Roll into larger balls (approximately 2 inches) and leave lots of space, these things spread like crazy. I got about 8 on a parchment lined (important, line with parchment) cookie sheet.
Bake at 375 for 10 minutes. Edges should be crisp and the middle will look un-done. (Really, you’ll think you should cook them more, but you shouldn’t if you want them to be soft like Little Debbie’s) Remove from oven and allow to cool on cookie sheet for 10 minutes. If you remove them early, they will disintegrate. Before they cool, you can use a spatula to separate and round them out, they are very pliable, just kind of push them into submission.
While cookies are baking, make the cream filling
¾ cup butter, softened
3 cups powdered sugar
¼ cup sour cream
1 vanilla bean
Cream butter. Add powdered sugar and mix until combined. Add sour cream and inside of the vanilla bean (you could sub 1-2 tsp of real liquid vanilla, but the bean is better). Mix well until combined.

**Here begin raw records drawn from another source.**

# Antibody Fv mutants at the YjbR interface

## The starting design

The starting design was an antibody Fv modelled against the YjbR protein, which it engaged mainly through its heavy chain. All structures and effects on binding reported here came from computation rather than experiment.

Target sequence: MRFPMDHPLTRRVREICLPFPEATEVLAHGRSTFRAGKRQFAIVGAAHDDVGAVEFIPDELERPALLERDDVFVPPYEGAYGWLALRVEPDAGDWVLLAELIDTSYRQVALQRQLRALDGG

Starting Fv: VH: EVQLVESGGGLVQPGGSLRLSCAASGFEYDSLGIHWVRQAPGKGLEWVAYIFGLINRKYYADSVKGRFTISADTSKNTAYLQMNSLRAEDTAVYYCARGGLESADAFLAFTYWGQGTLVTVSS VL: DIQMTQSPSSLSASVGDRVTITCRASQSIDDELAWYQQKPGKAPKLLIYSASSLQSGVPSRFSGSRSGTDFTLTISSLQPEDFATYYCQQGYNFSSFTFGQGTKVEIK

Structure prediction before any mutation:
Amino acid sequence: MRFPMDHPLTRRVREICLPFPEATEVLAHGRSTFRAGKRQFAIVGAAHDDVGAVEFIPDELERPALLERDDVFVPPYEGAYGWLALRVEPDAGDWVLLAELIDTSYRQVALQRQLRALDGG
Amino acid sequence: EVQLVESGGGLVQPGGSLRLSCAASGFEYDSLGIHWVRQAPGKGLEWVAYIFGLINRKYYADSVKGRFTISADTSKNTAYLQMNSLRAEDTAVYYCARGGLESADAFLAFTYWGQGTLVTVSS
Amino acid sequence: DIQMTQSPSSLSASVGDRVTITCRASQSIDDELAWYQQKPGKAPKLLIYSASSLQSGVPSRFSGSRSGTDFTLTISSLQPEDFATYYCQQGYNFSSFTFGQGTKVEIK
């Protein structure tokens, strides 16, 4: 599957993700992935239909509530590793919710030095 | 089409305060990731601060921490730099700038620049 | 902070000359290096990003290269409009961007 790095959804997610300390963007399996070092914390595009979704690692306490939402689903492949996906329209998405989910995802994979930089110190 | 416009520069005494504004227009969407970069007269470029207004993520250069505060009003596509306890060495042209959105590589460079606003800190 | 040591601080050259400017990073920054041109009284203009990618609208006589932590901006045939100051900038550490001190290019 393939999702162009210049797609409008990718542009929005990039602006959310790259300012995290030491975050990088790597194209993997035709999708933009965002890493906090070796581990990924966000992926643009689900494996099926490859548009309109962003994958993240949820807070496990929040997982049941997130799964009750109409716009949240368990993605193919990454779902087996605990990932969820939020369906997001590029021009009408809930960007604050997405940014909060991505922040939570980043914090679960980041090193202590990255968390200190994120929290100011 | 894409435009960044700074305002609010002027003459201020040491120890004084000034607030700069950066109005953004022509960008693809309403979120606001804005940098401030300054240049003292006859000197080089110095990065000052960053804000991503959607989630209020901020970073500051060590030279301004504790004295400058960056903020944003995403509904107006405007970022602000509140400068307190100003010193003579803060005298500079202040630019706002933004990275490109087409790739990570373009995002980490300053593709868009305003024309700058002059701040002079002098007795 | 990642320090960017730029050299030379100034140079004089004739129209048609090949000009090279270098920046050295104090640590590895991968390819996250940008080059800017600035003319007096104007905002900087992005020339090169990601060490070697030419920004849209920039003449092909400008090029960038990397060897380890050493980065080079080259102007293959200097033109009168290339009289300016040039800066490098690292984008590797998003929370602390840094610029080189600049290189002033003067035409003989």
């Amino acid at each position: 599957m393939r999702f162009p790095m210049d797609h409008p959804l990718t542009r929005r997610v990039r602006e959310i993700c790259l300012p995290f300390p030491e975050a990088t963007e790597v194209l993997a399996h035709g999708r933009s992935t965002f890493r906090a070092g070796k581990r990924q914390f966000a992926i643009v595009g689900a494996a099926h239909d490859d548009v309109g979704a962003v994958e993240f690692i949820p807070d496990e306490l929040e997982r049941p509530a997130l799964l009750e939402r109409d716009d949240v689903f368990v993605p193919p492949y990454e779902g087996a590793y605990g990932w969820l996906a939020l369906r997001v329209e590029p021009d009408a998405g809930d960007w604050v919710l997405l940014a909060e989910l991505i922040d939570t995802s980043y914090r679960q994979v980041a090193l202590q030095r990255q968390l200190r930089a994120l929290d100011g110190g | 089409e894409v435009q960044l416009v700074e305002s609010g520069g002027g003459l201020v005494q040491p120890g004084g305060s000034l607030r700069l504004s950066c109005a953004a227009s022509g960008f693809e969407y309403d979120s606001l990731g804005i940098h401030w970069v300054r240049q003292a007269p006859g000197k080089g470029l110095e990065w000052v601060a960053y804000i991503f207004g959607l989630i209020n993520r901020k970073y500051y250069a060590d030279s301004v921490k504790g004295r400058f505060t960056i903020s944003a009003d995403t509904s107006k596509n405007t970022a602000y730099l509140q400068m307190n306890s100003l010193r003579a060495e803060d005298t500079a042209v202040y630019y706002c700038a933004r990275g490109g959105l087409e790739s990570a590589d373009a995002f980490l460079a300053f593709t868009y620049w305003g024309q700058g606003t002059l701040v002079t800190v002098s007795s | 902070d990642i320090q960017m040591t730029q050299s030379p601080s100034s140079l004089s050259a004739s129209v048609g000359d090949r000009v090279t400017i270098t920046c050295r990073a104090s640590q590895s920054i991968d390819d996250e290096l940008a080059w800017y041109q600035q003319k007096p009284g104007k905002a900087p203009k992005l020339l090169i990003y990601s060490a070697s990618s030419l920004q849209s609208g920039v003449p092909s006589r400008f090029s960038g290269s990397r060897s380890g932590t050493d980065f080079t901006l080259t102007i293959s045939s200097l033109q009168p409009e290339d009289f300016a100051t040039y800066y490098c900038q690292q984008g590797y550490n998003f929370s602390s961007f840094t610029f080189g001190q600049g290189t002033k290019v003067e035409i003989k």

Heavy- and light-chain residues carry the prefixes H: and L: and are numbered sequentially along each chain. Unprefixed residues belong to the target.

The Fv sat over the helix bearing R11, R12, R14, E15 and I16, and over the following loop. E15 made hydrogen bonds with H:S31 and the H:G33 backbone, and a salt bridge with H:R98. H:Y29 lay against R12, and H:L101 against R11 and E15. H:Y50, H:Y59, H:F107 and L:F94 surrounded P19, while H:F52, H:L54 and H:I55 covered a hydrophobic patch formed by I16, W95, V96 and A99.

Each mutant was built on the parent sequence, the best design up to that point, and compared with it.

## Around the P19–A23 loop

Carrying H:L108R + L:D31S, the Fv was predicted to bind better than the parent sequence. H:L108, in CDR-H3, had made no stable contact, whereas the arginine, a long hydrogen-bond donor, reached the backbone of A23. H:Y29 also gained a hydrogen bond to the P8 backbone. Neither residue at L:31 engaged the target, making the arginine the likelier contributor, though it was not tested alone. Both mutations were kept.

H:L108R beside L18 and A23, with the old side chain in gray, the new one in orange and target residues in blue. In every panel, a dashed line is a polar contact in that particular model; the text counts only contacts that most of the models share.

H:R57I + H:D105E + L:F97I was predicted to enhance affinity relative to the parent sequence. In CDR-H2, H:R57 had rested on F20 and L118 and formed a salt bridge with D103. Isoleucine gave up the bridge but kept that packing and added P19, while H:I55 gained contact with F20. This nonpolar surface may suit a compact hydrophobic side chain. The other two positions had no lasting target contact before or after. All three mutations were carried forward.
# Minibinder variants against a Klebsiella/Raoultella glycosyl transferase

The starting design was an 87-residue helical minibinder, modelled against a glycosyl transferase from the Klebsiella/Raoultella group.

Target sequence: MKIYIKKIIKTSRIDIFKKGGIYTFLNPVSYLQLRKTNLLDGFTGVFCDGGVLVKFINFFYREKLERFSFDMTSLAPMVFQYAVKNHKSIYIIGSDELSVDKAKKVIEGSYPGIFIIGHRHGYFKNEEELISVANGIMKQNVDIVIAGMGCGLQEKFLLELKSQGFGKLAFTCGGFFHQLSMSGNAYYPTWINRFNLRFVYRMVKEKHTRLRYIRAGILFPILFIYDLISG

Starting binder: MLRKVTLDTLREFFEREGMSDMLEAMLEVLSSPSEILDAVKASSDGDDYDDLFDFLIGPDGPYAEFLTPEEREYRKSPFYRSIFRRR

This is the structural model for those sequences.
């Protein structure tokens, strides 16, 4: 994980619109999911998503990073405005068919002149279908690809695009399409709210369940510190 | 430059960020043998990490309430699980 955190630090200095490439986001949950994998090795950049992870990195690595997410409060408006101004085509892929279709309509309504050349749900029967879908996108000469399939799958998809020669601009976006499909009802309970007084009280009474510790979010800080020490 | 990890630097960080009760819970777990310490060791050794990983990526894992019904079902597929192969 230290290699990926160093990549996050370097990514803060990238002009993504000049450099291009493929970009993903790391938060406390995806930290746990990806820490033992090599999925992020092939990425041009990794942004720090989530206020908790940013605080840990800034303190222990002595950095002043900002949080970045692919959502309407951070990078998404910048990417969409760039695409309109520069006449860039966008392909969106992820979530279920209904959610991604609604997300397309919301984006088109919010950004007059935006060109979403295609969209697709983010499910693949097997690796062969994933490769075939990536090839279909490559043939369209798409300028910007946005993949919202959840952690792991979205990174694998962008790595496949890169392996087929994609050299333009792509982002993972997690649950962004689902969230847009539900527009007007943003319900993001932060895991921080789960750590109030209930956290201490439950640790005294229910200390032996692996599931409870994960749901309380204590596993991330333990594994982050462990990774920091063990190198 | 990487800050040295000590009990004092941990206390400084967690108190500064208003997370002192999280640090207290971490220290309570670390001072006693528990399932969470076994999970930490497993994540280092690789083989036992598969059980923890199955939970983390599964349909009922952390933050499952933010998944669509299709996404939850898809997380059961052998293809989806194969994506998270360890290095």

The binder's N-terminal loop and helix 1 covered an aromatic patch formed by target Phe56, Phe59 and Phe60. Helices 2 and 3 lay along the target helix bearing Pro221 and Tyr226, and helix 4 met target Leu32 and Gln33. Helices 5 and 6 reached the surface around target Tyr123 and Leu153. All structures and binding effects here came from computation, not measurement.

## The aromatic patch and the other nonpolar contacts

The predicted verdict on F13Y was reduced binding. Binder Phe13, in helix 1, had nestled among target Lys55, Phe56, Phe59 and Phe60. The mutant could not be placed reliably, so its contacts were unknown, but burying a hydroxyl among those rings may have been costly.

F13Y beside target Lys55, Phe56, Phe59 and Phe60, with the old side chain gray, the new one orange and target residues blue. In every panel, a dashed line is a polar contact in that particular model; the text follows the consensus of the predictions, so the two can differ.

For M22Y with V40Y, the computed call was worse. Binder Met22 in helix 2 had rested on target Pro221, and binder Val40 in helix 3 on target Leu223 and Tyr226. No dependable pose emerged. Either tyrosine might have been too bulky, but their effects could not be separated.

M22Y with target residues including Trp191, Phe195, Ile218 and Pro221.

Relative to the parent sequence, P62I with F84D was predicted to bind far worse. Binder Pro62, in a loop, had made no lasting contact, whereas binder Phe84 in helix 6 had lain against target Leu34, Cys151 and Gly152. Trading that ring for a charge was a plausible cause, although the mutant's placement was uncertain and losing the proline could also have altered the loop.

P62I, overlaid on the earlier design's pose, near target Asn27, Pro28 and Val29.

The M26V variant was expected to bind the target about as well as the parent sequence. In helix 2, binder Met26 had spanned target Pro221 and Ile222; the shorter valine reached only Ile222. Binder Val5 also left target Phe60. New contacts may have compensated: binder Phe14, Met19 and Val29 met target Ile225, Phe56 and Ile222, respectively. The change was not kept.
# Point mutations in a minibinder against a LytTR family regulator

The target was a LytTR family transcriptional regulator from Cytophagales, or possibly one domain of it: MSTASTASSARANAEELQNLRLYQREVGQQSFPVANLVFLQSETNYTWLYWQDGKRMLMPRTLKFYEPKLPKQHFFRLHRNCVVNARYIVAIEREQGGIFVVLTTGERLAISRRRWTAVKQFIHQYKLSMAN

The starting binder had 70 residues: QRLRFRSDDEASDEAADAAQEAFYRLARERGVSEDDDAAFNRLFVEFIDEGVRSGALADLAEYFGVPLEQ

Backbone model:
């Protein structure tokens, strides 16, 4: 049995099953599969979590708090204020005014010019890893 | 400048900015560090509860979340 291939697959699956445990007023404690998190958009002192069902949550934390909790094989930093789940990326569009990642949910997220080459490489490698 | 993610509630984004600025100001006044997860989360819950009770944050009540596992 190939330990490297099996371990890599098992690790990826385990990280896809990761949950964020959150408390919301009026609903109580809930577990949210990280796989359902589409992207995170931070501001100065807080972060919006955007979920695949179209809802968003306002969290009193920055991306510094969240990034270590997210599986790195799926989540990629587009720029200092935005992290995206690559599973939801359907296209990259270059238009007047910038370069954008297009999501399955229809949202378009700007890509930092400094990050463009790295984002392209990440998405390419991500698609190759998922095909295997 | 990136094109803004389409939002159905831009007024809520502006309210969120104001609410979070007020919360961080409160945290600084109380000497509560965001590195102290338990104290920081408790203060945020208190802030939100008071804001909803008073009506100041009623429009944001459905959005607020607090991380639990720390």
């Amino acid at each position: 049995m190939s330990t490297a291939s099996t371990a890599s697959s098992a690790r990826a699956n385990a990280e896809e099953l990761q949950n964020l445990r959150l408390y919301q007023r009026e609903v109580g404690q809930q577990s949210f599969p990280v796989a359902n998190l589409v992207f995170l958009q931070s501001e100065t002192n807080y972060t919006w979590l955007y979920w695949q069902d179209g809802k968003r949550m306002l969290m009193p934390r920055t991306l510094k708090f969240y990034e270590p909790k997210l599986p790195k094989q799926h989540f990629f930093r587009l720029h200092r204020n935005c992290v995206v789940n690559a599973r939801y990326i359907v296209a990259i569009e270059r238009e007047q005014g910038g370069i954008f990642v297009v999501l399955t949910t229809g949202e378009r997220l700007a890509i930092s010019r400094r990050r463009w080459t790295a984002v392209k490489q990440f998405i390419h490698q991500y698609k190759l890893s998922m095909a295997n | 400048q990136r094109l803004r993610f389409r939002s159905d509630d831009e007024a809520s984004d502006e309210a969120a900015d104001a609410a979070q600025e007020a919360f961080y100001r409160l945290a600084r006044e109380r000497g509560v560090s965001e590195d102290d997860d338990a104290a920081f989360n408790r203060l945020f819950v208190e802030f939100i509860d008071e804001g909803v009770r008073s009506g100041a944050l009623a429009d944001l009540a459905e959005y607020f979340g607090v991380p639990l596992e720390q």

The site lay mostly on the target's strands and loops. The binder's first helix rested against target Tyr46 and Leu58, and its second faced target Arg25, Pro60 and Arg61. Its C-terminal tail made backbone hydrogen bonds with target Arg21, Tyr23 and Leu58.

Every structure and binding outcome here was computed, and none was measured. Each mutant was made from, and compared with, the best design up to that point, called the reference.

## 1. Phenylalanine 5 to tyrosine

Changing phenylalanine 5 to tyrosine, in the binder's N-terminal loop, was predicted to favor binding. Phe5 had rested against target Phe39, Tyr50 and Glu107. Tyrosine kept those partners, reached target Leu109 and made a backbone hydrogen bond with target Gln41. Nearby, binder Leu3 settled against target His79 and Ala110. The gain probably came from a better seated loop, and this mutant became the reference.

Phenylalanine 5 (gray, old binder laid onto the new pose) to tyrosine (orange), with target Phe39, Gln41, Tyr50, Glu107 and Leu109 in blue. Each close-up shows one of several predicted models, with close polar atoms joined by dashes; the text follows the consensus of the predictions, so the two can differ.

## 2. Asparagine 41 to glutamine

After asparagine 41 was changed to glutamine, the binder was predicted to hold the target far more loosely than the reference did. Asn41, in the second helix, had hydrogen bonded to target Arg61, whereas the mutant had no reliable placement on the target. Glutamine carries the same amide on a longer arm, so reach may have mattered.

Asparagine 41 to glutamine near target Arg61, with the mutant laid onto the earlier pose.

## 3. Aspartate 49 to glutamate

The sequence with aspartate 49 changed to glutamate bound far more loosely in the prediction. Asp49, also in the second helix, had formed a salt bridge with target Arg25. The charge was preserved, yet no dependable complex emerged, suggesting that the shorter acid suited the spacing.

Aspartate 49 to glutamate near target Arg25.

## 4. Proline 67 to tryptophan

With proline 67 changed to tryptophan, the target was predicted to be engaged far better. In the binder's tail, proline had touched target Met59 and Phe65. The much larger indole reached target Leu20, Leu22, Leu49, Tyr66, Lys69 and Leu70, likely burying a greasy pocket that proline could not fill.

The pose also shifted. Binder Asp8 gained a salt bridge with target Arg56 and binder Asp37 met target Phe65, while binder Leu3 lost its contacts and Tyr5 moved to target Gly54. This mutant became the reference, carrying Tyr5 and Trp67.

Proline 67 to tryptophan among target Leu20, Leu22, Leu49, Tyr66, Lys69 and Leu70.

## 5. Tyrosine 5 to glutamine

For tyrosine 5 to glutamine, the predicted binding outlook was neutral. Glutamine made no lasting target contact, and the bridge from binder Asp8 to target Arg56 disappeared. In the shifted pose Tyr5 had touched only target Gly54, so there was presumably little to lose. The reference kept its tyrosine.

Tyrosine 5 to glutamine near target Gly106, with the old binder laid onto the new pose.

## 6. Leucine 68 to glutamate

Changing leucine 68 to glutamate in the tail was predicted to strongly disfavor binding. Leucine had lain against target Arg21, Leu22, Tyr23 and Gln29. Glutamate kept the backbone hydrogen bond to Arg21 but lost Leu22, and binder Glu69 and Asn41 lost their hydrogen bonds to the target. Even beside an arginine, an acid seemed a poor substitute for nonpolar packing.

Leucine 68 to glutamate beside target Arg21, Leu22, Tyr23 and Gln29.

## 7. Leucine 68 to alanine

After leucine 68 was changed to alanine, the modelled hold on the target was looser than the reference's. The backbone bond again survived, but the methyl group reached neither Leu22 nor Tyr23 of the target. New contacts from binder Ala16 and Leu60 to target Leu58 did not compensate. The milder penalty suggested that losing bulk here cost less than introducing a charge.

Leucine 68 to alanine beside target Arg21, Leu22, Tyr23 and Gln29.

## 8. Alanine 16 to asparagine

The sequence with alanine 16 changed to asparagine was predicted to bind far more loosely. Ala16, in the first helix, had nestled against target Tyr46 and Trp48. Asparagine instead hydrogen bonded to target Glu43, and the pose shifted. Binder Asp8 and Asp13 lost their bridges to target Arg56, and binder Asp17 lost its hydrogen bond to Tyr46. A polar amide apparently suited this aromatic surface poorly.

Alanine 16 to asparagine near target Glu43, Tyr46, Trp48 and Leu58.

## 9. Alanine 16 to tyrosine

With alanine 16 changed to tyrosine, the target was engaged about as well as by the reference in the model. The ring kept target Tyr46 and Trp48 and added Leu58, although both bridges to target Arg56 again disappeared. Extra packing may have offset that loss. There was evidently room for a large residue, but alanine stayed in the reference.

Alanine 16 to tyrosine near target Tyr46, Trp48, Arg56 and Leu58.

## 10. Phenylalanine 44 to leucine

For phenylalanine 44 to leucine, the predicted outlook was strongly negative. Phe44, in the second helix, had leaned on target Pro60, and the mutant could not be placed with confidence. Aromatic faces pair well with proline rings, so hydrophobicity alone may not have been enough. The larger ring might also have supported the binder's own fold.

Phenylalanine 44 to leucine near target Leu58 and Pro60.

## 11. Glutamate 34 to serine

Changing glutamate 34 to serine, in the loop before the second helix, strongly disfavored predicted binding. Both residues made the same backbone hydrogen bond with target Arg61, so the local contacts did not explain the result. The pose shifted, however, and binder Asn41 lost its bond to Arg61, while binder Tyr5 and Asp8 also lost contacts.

Add 1 tbsp of filling to each pair of cookies and sandwich together. Eat. Share…or not, I won’t tell.
Store in the fridge (or the freezer). Cookies will set up better after about an hour in the fridge.
*For a crisper cookie, more cookie than “Little Debbie” style, you can increase the oats to 3 cups and decrease the pumpkin/almond meal to 3/4 cups. Follow all the directions, just make sure the middles look done when you pull them out.